Stored items

━━━━━━━━━━━━━━━━━━━━

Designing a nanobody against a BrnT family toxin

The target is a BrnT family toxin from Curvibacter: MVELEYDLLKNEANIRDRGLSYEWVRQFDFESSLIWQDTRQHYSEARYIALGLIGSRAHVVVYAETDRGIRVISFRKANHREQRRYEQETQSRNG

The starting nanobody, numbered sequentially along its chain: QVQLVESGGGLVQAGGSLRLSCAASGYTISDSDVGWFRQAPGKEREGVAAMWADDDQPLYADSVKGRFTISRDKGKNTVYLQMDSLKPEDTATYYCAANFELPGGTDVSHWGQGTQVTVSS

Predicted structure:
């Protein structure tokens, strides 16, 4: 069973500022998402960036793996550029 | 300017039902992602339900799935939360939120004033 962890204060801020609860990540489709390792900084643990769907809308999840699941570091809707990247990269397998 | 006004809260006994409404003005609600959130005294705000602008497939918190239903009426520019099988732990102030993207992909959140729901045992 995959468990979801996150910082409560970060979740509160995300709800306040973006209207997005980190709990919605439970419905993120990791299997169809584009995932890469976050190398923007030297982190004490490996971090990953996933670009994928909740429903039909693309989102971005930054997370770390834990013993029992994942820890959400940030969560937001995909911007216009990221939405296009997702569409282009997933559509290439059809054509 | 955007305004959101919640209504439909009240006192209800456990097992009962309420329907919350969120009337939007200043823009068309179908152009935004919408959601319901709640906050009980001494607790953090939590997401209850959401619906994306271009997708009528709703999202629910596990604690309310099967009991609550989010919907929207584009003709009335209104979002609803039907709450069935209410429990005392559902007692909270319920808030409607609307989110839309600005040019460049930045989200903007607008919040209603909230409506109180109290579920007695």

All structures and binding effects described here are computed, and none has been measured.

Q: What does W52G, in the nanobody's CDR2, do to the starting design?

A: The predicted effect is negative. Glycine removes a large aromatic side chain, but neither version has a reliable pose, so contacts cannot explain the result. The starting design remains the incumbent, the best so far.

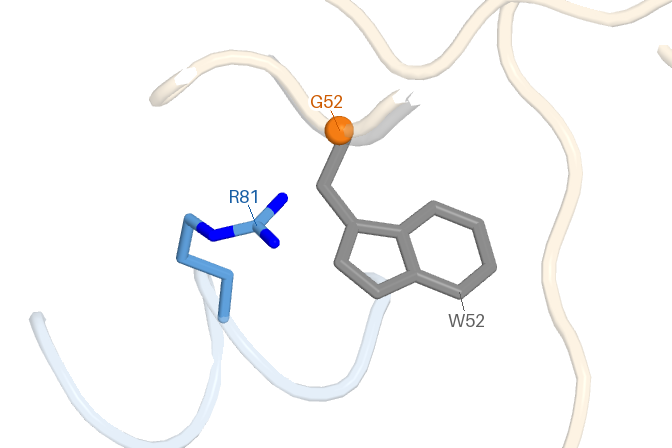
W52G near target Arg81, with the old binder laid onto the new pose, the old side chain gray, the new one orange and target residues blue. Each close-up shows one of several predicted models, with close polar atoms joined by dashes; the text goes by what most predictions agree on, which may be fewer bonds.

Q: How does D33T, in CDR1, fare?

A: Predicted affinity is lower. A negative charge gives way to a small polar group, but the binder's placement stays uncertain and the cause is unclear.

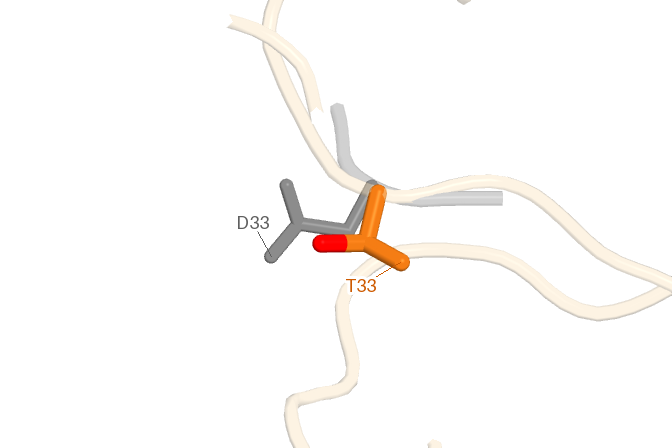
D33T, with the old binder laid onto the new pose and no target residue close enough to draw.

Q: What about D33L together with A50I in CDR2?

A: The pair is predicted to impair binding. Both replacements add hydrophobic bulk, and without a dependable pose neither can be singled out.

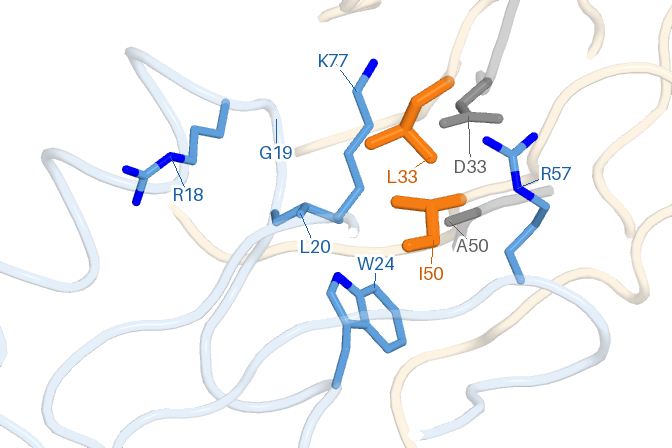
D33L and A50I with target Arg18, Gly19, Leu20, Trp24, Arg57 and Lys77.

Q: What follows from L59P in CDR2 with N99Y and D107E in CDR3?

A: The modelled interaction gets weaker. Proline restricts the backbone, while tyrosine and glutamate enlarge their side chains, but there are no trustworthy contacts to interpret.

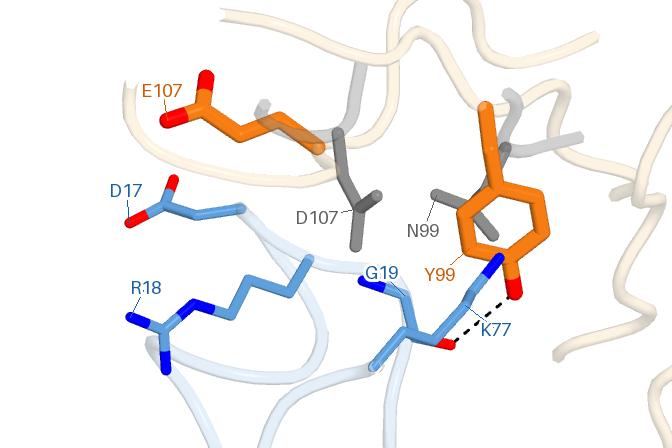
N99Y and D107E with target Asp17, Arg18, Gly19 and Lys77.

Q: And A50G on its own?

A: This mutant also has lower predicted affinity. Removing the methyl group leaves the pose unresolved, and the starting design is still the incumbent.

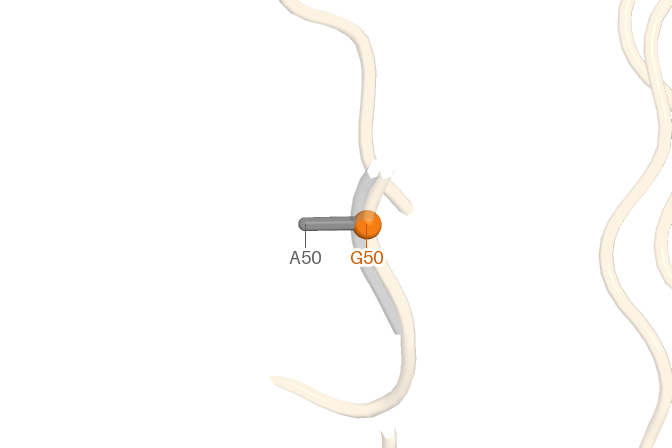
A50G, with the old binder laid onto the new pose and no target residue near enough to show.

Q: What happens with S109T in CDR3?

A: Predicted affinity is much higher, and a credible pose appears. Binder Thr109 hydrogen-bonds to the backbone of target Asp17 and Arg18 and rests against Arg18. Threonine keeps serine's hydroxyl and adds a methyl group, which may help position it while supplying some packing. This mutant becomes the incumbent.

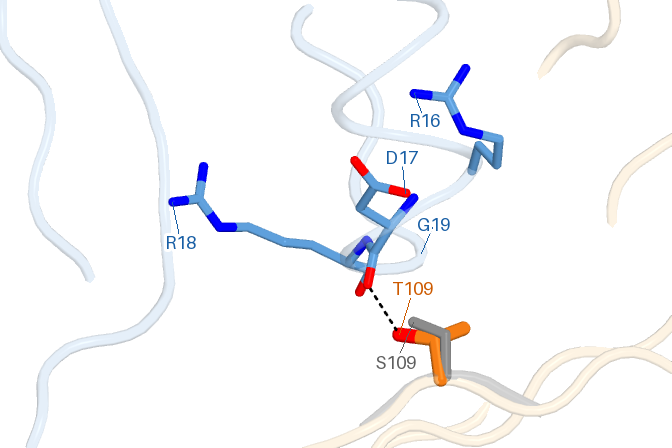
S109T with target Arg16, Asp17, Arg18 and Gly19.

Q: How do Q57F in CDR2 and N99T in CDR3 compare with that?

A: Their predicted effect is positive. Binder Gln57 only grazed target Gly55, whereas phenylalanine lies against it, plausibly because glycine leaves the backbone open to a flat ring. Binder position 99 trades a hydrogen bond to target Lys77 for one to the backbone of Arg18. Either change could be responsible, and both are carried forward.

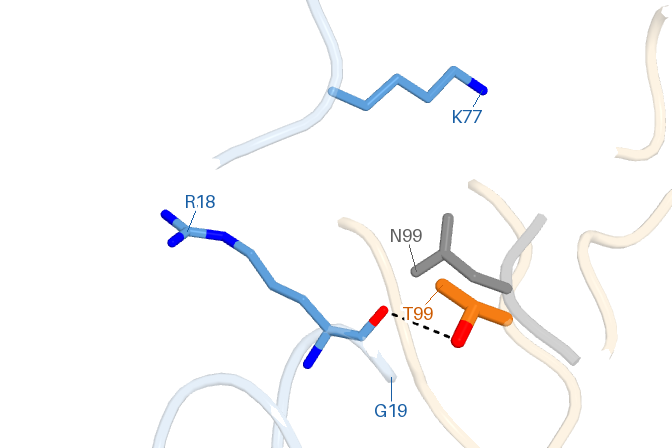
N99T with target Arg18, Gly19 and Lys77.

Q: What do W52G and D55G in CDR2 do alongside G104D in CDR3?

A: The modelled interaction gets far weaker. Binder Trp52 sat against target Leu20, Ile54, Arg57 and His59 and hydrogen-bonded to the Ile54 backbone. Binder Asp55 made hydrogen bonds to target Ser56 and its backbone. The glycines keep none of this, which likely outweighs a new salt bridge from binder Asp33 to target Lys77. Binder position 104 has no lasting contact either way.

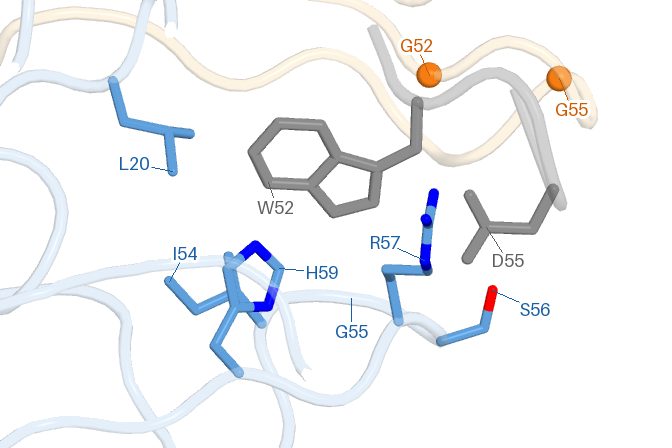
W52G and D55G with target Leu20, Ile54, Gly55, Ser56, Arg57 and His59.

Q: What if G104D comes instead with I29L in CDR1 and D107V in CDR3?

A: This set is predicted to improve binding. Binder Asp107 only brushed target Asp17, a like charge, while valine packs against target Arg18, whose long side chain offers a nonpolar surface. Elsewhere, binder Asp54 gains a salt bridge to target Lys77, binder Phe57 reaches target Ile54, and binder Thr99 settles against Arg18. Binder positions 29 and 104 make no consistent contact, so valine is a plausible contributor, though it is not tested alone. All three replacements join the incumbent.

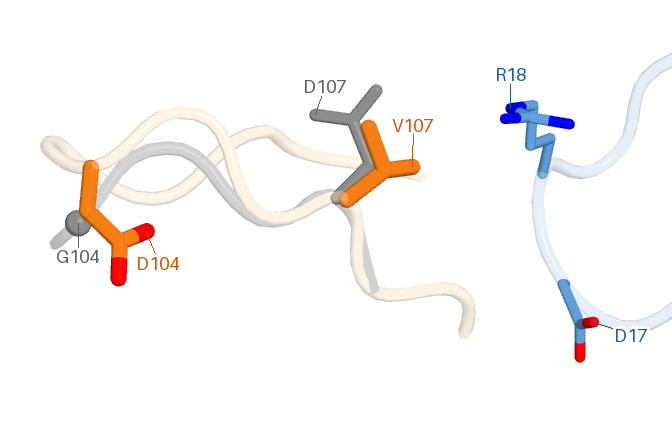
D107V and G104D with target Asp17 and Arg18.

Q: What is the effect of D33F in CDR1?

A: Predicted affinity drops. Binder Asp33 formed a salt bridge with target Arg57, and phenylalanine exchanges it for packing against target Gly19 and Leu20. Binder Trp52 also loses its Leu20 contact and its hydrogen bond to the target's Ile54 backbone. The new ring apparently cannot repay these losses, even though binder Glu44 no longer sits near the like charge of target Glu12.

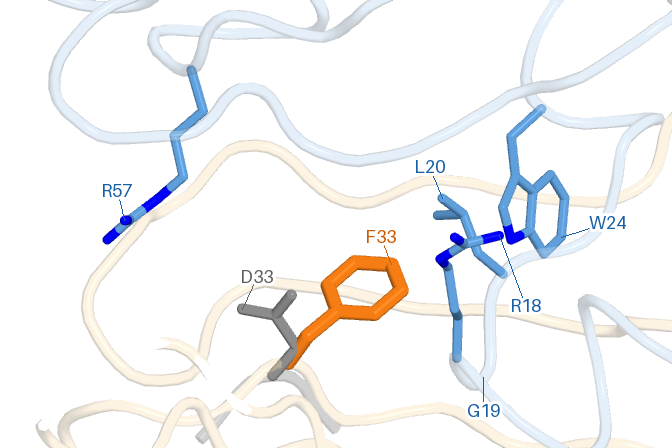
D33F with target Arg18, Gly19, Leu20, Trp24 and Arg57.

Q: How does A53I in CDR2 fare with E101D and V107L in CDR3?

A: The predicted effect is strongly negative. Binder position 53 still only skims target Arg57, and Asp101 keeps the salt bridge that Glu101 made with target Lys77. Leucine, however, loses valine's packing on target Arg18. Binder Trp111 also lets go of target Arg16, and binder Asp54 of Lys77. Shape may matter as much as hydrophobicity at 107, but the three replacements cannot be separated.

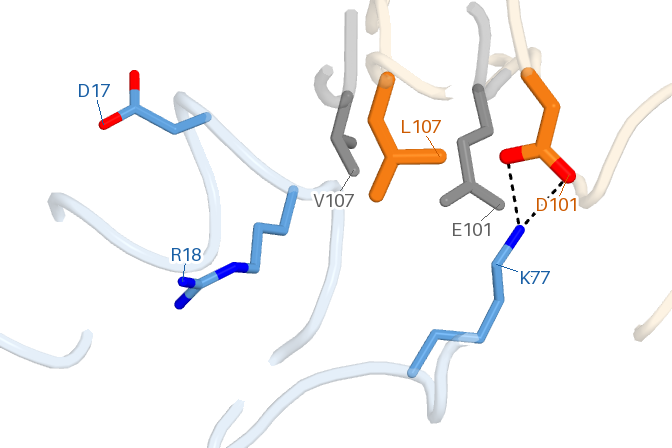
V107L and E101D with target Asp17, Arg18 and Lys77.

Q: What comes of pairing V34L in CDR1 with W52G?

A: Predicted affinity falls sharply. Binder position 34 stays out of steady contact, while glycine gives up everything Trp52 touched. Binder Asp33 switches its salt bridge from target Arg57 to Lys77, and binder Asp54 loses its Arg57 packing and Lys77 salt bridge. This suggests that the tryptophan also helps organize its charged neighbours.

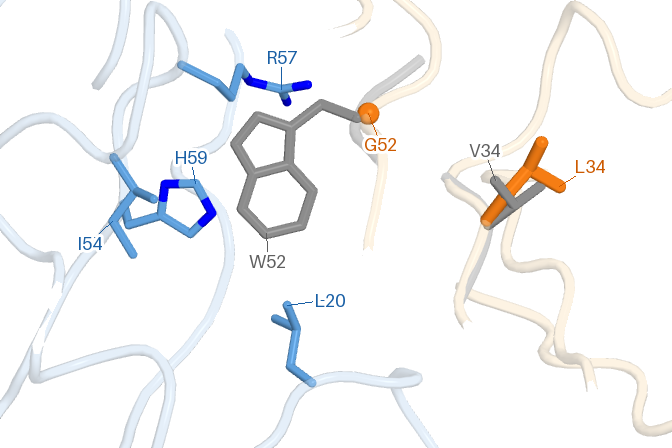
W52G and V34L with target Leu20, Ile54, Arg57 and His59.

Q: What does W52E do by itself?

━━━━━━━━━━━━━━━━━━━━

One number is the expected answer: the count of lines above that hold the word "fare".

■ Exercise output: 2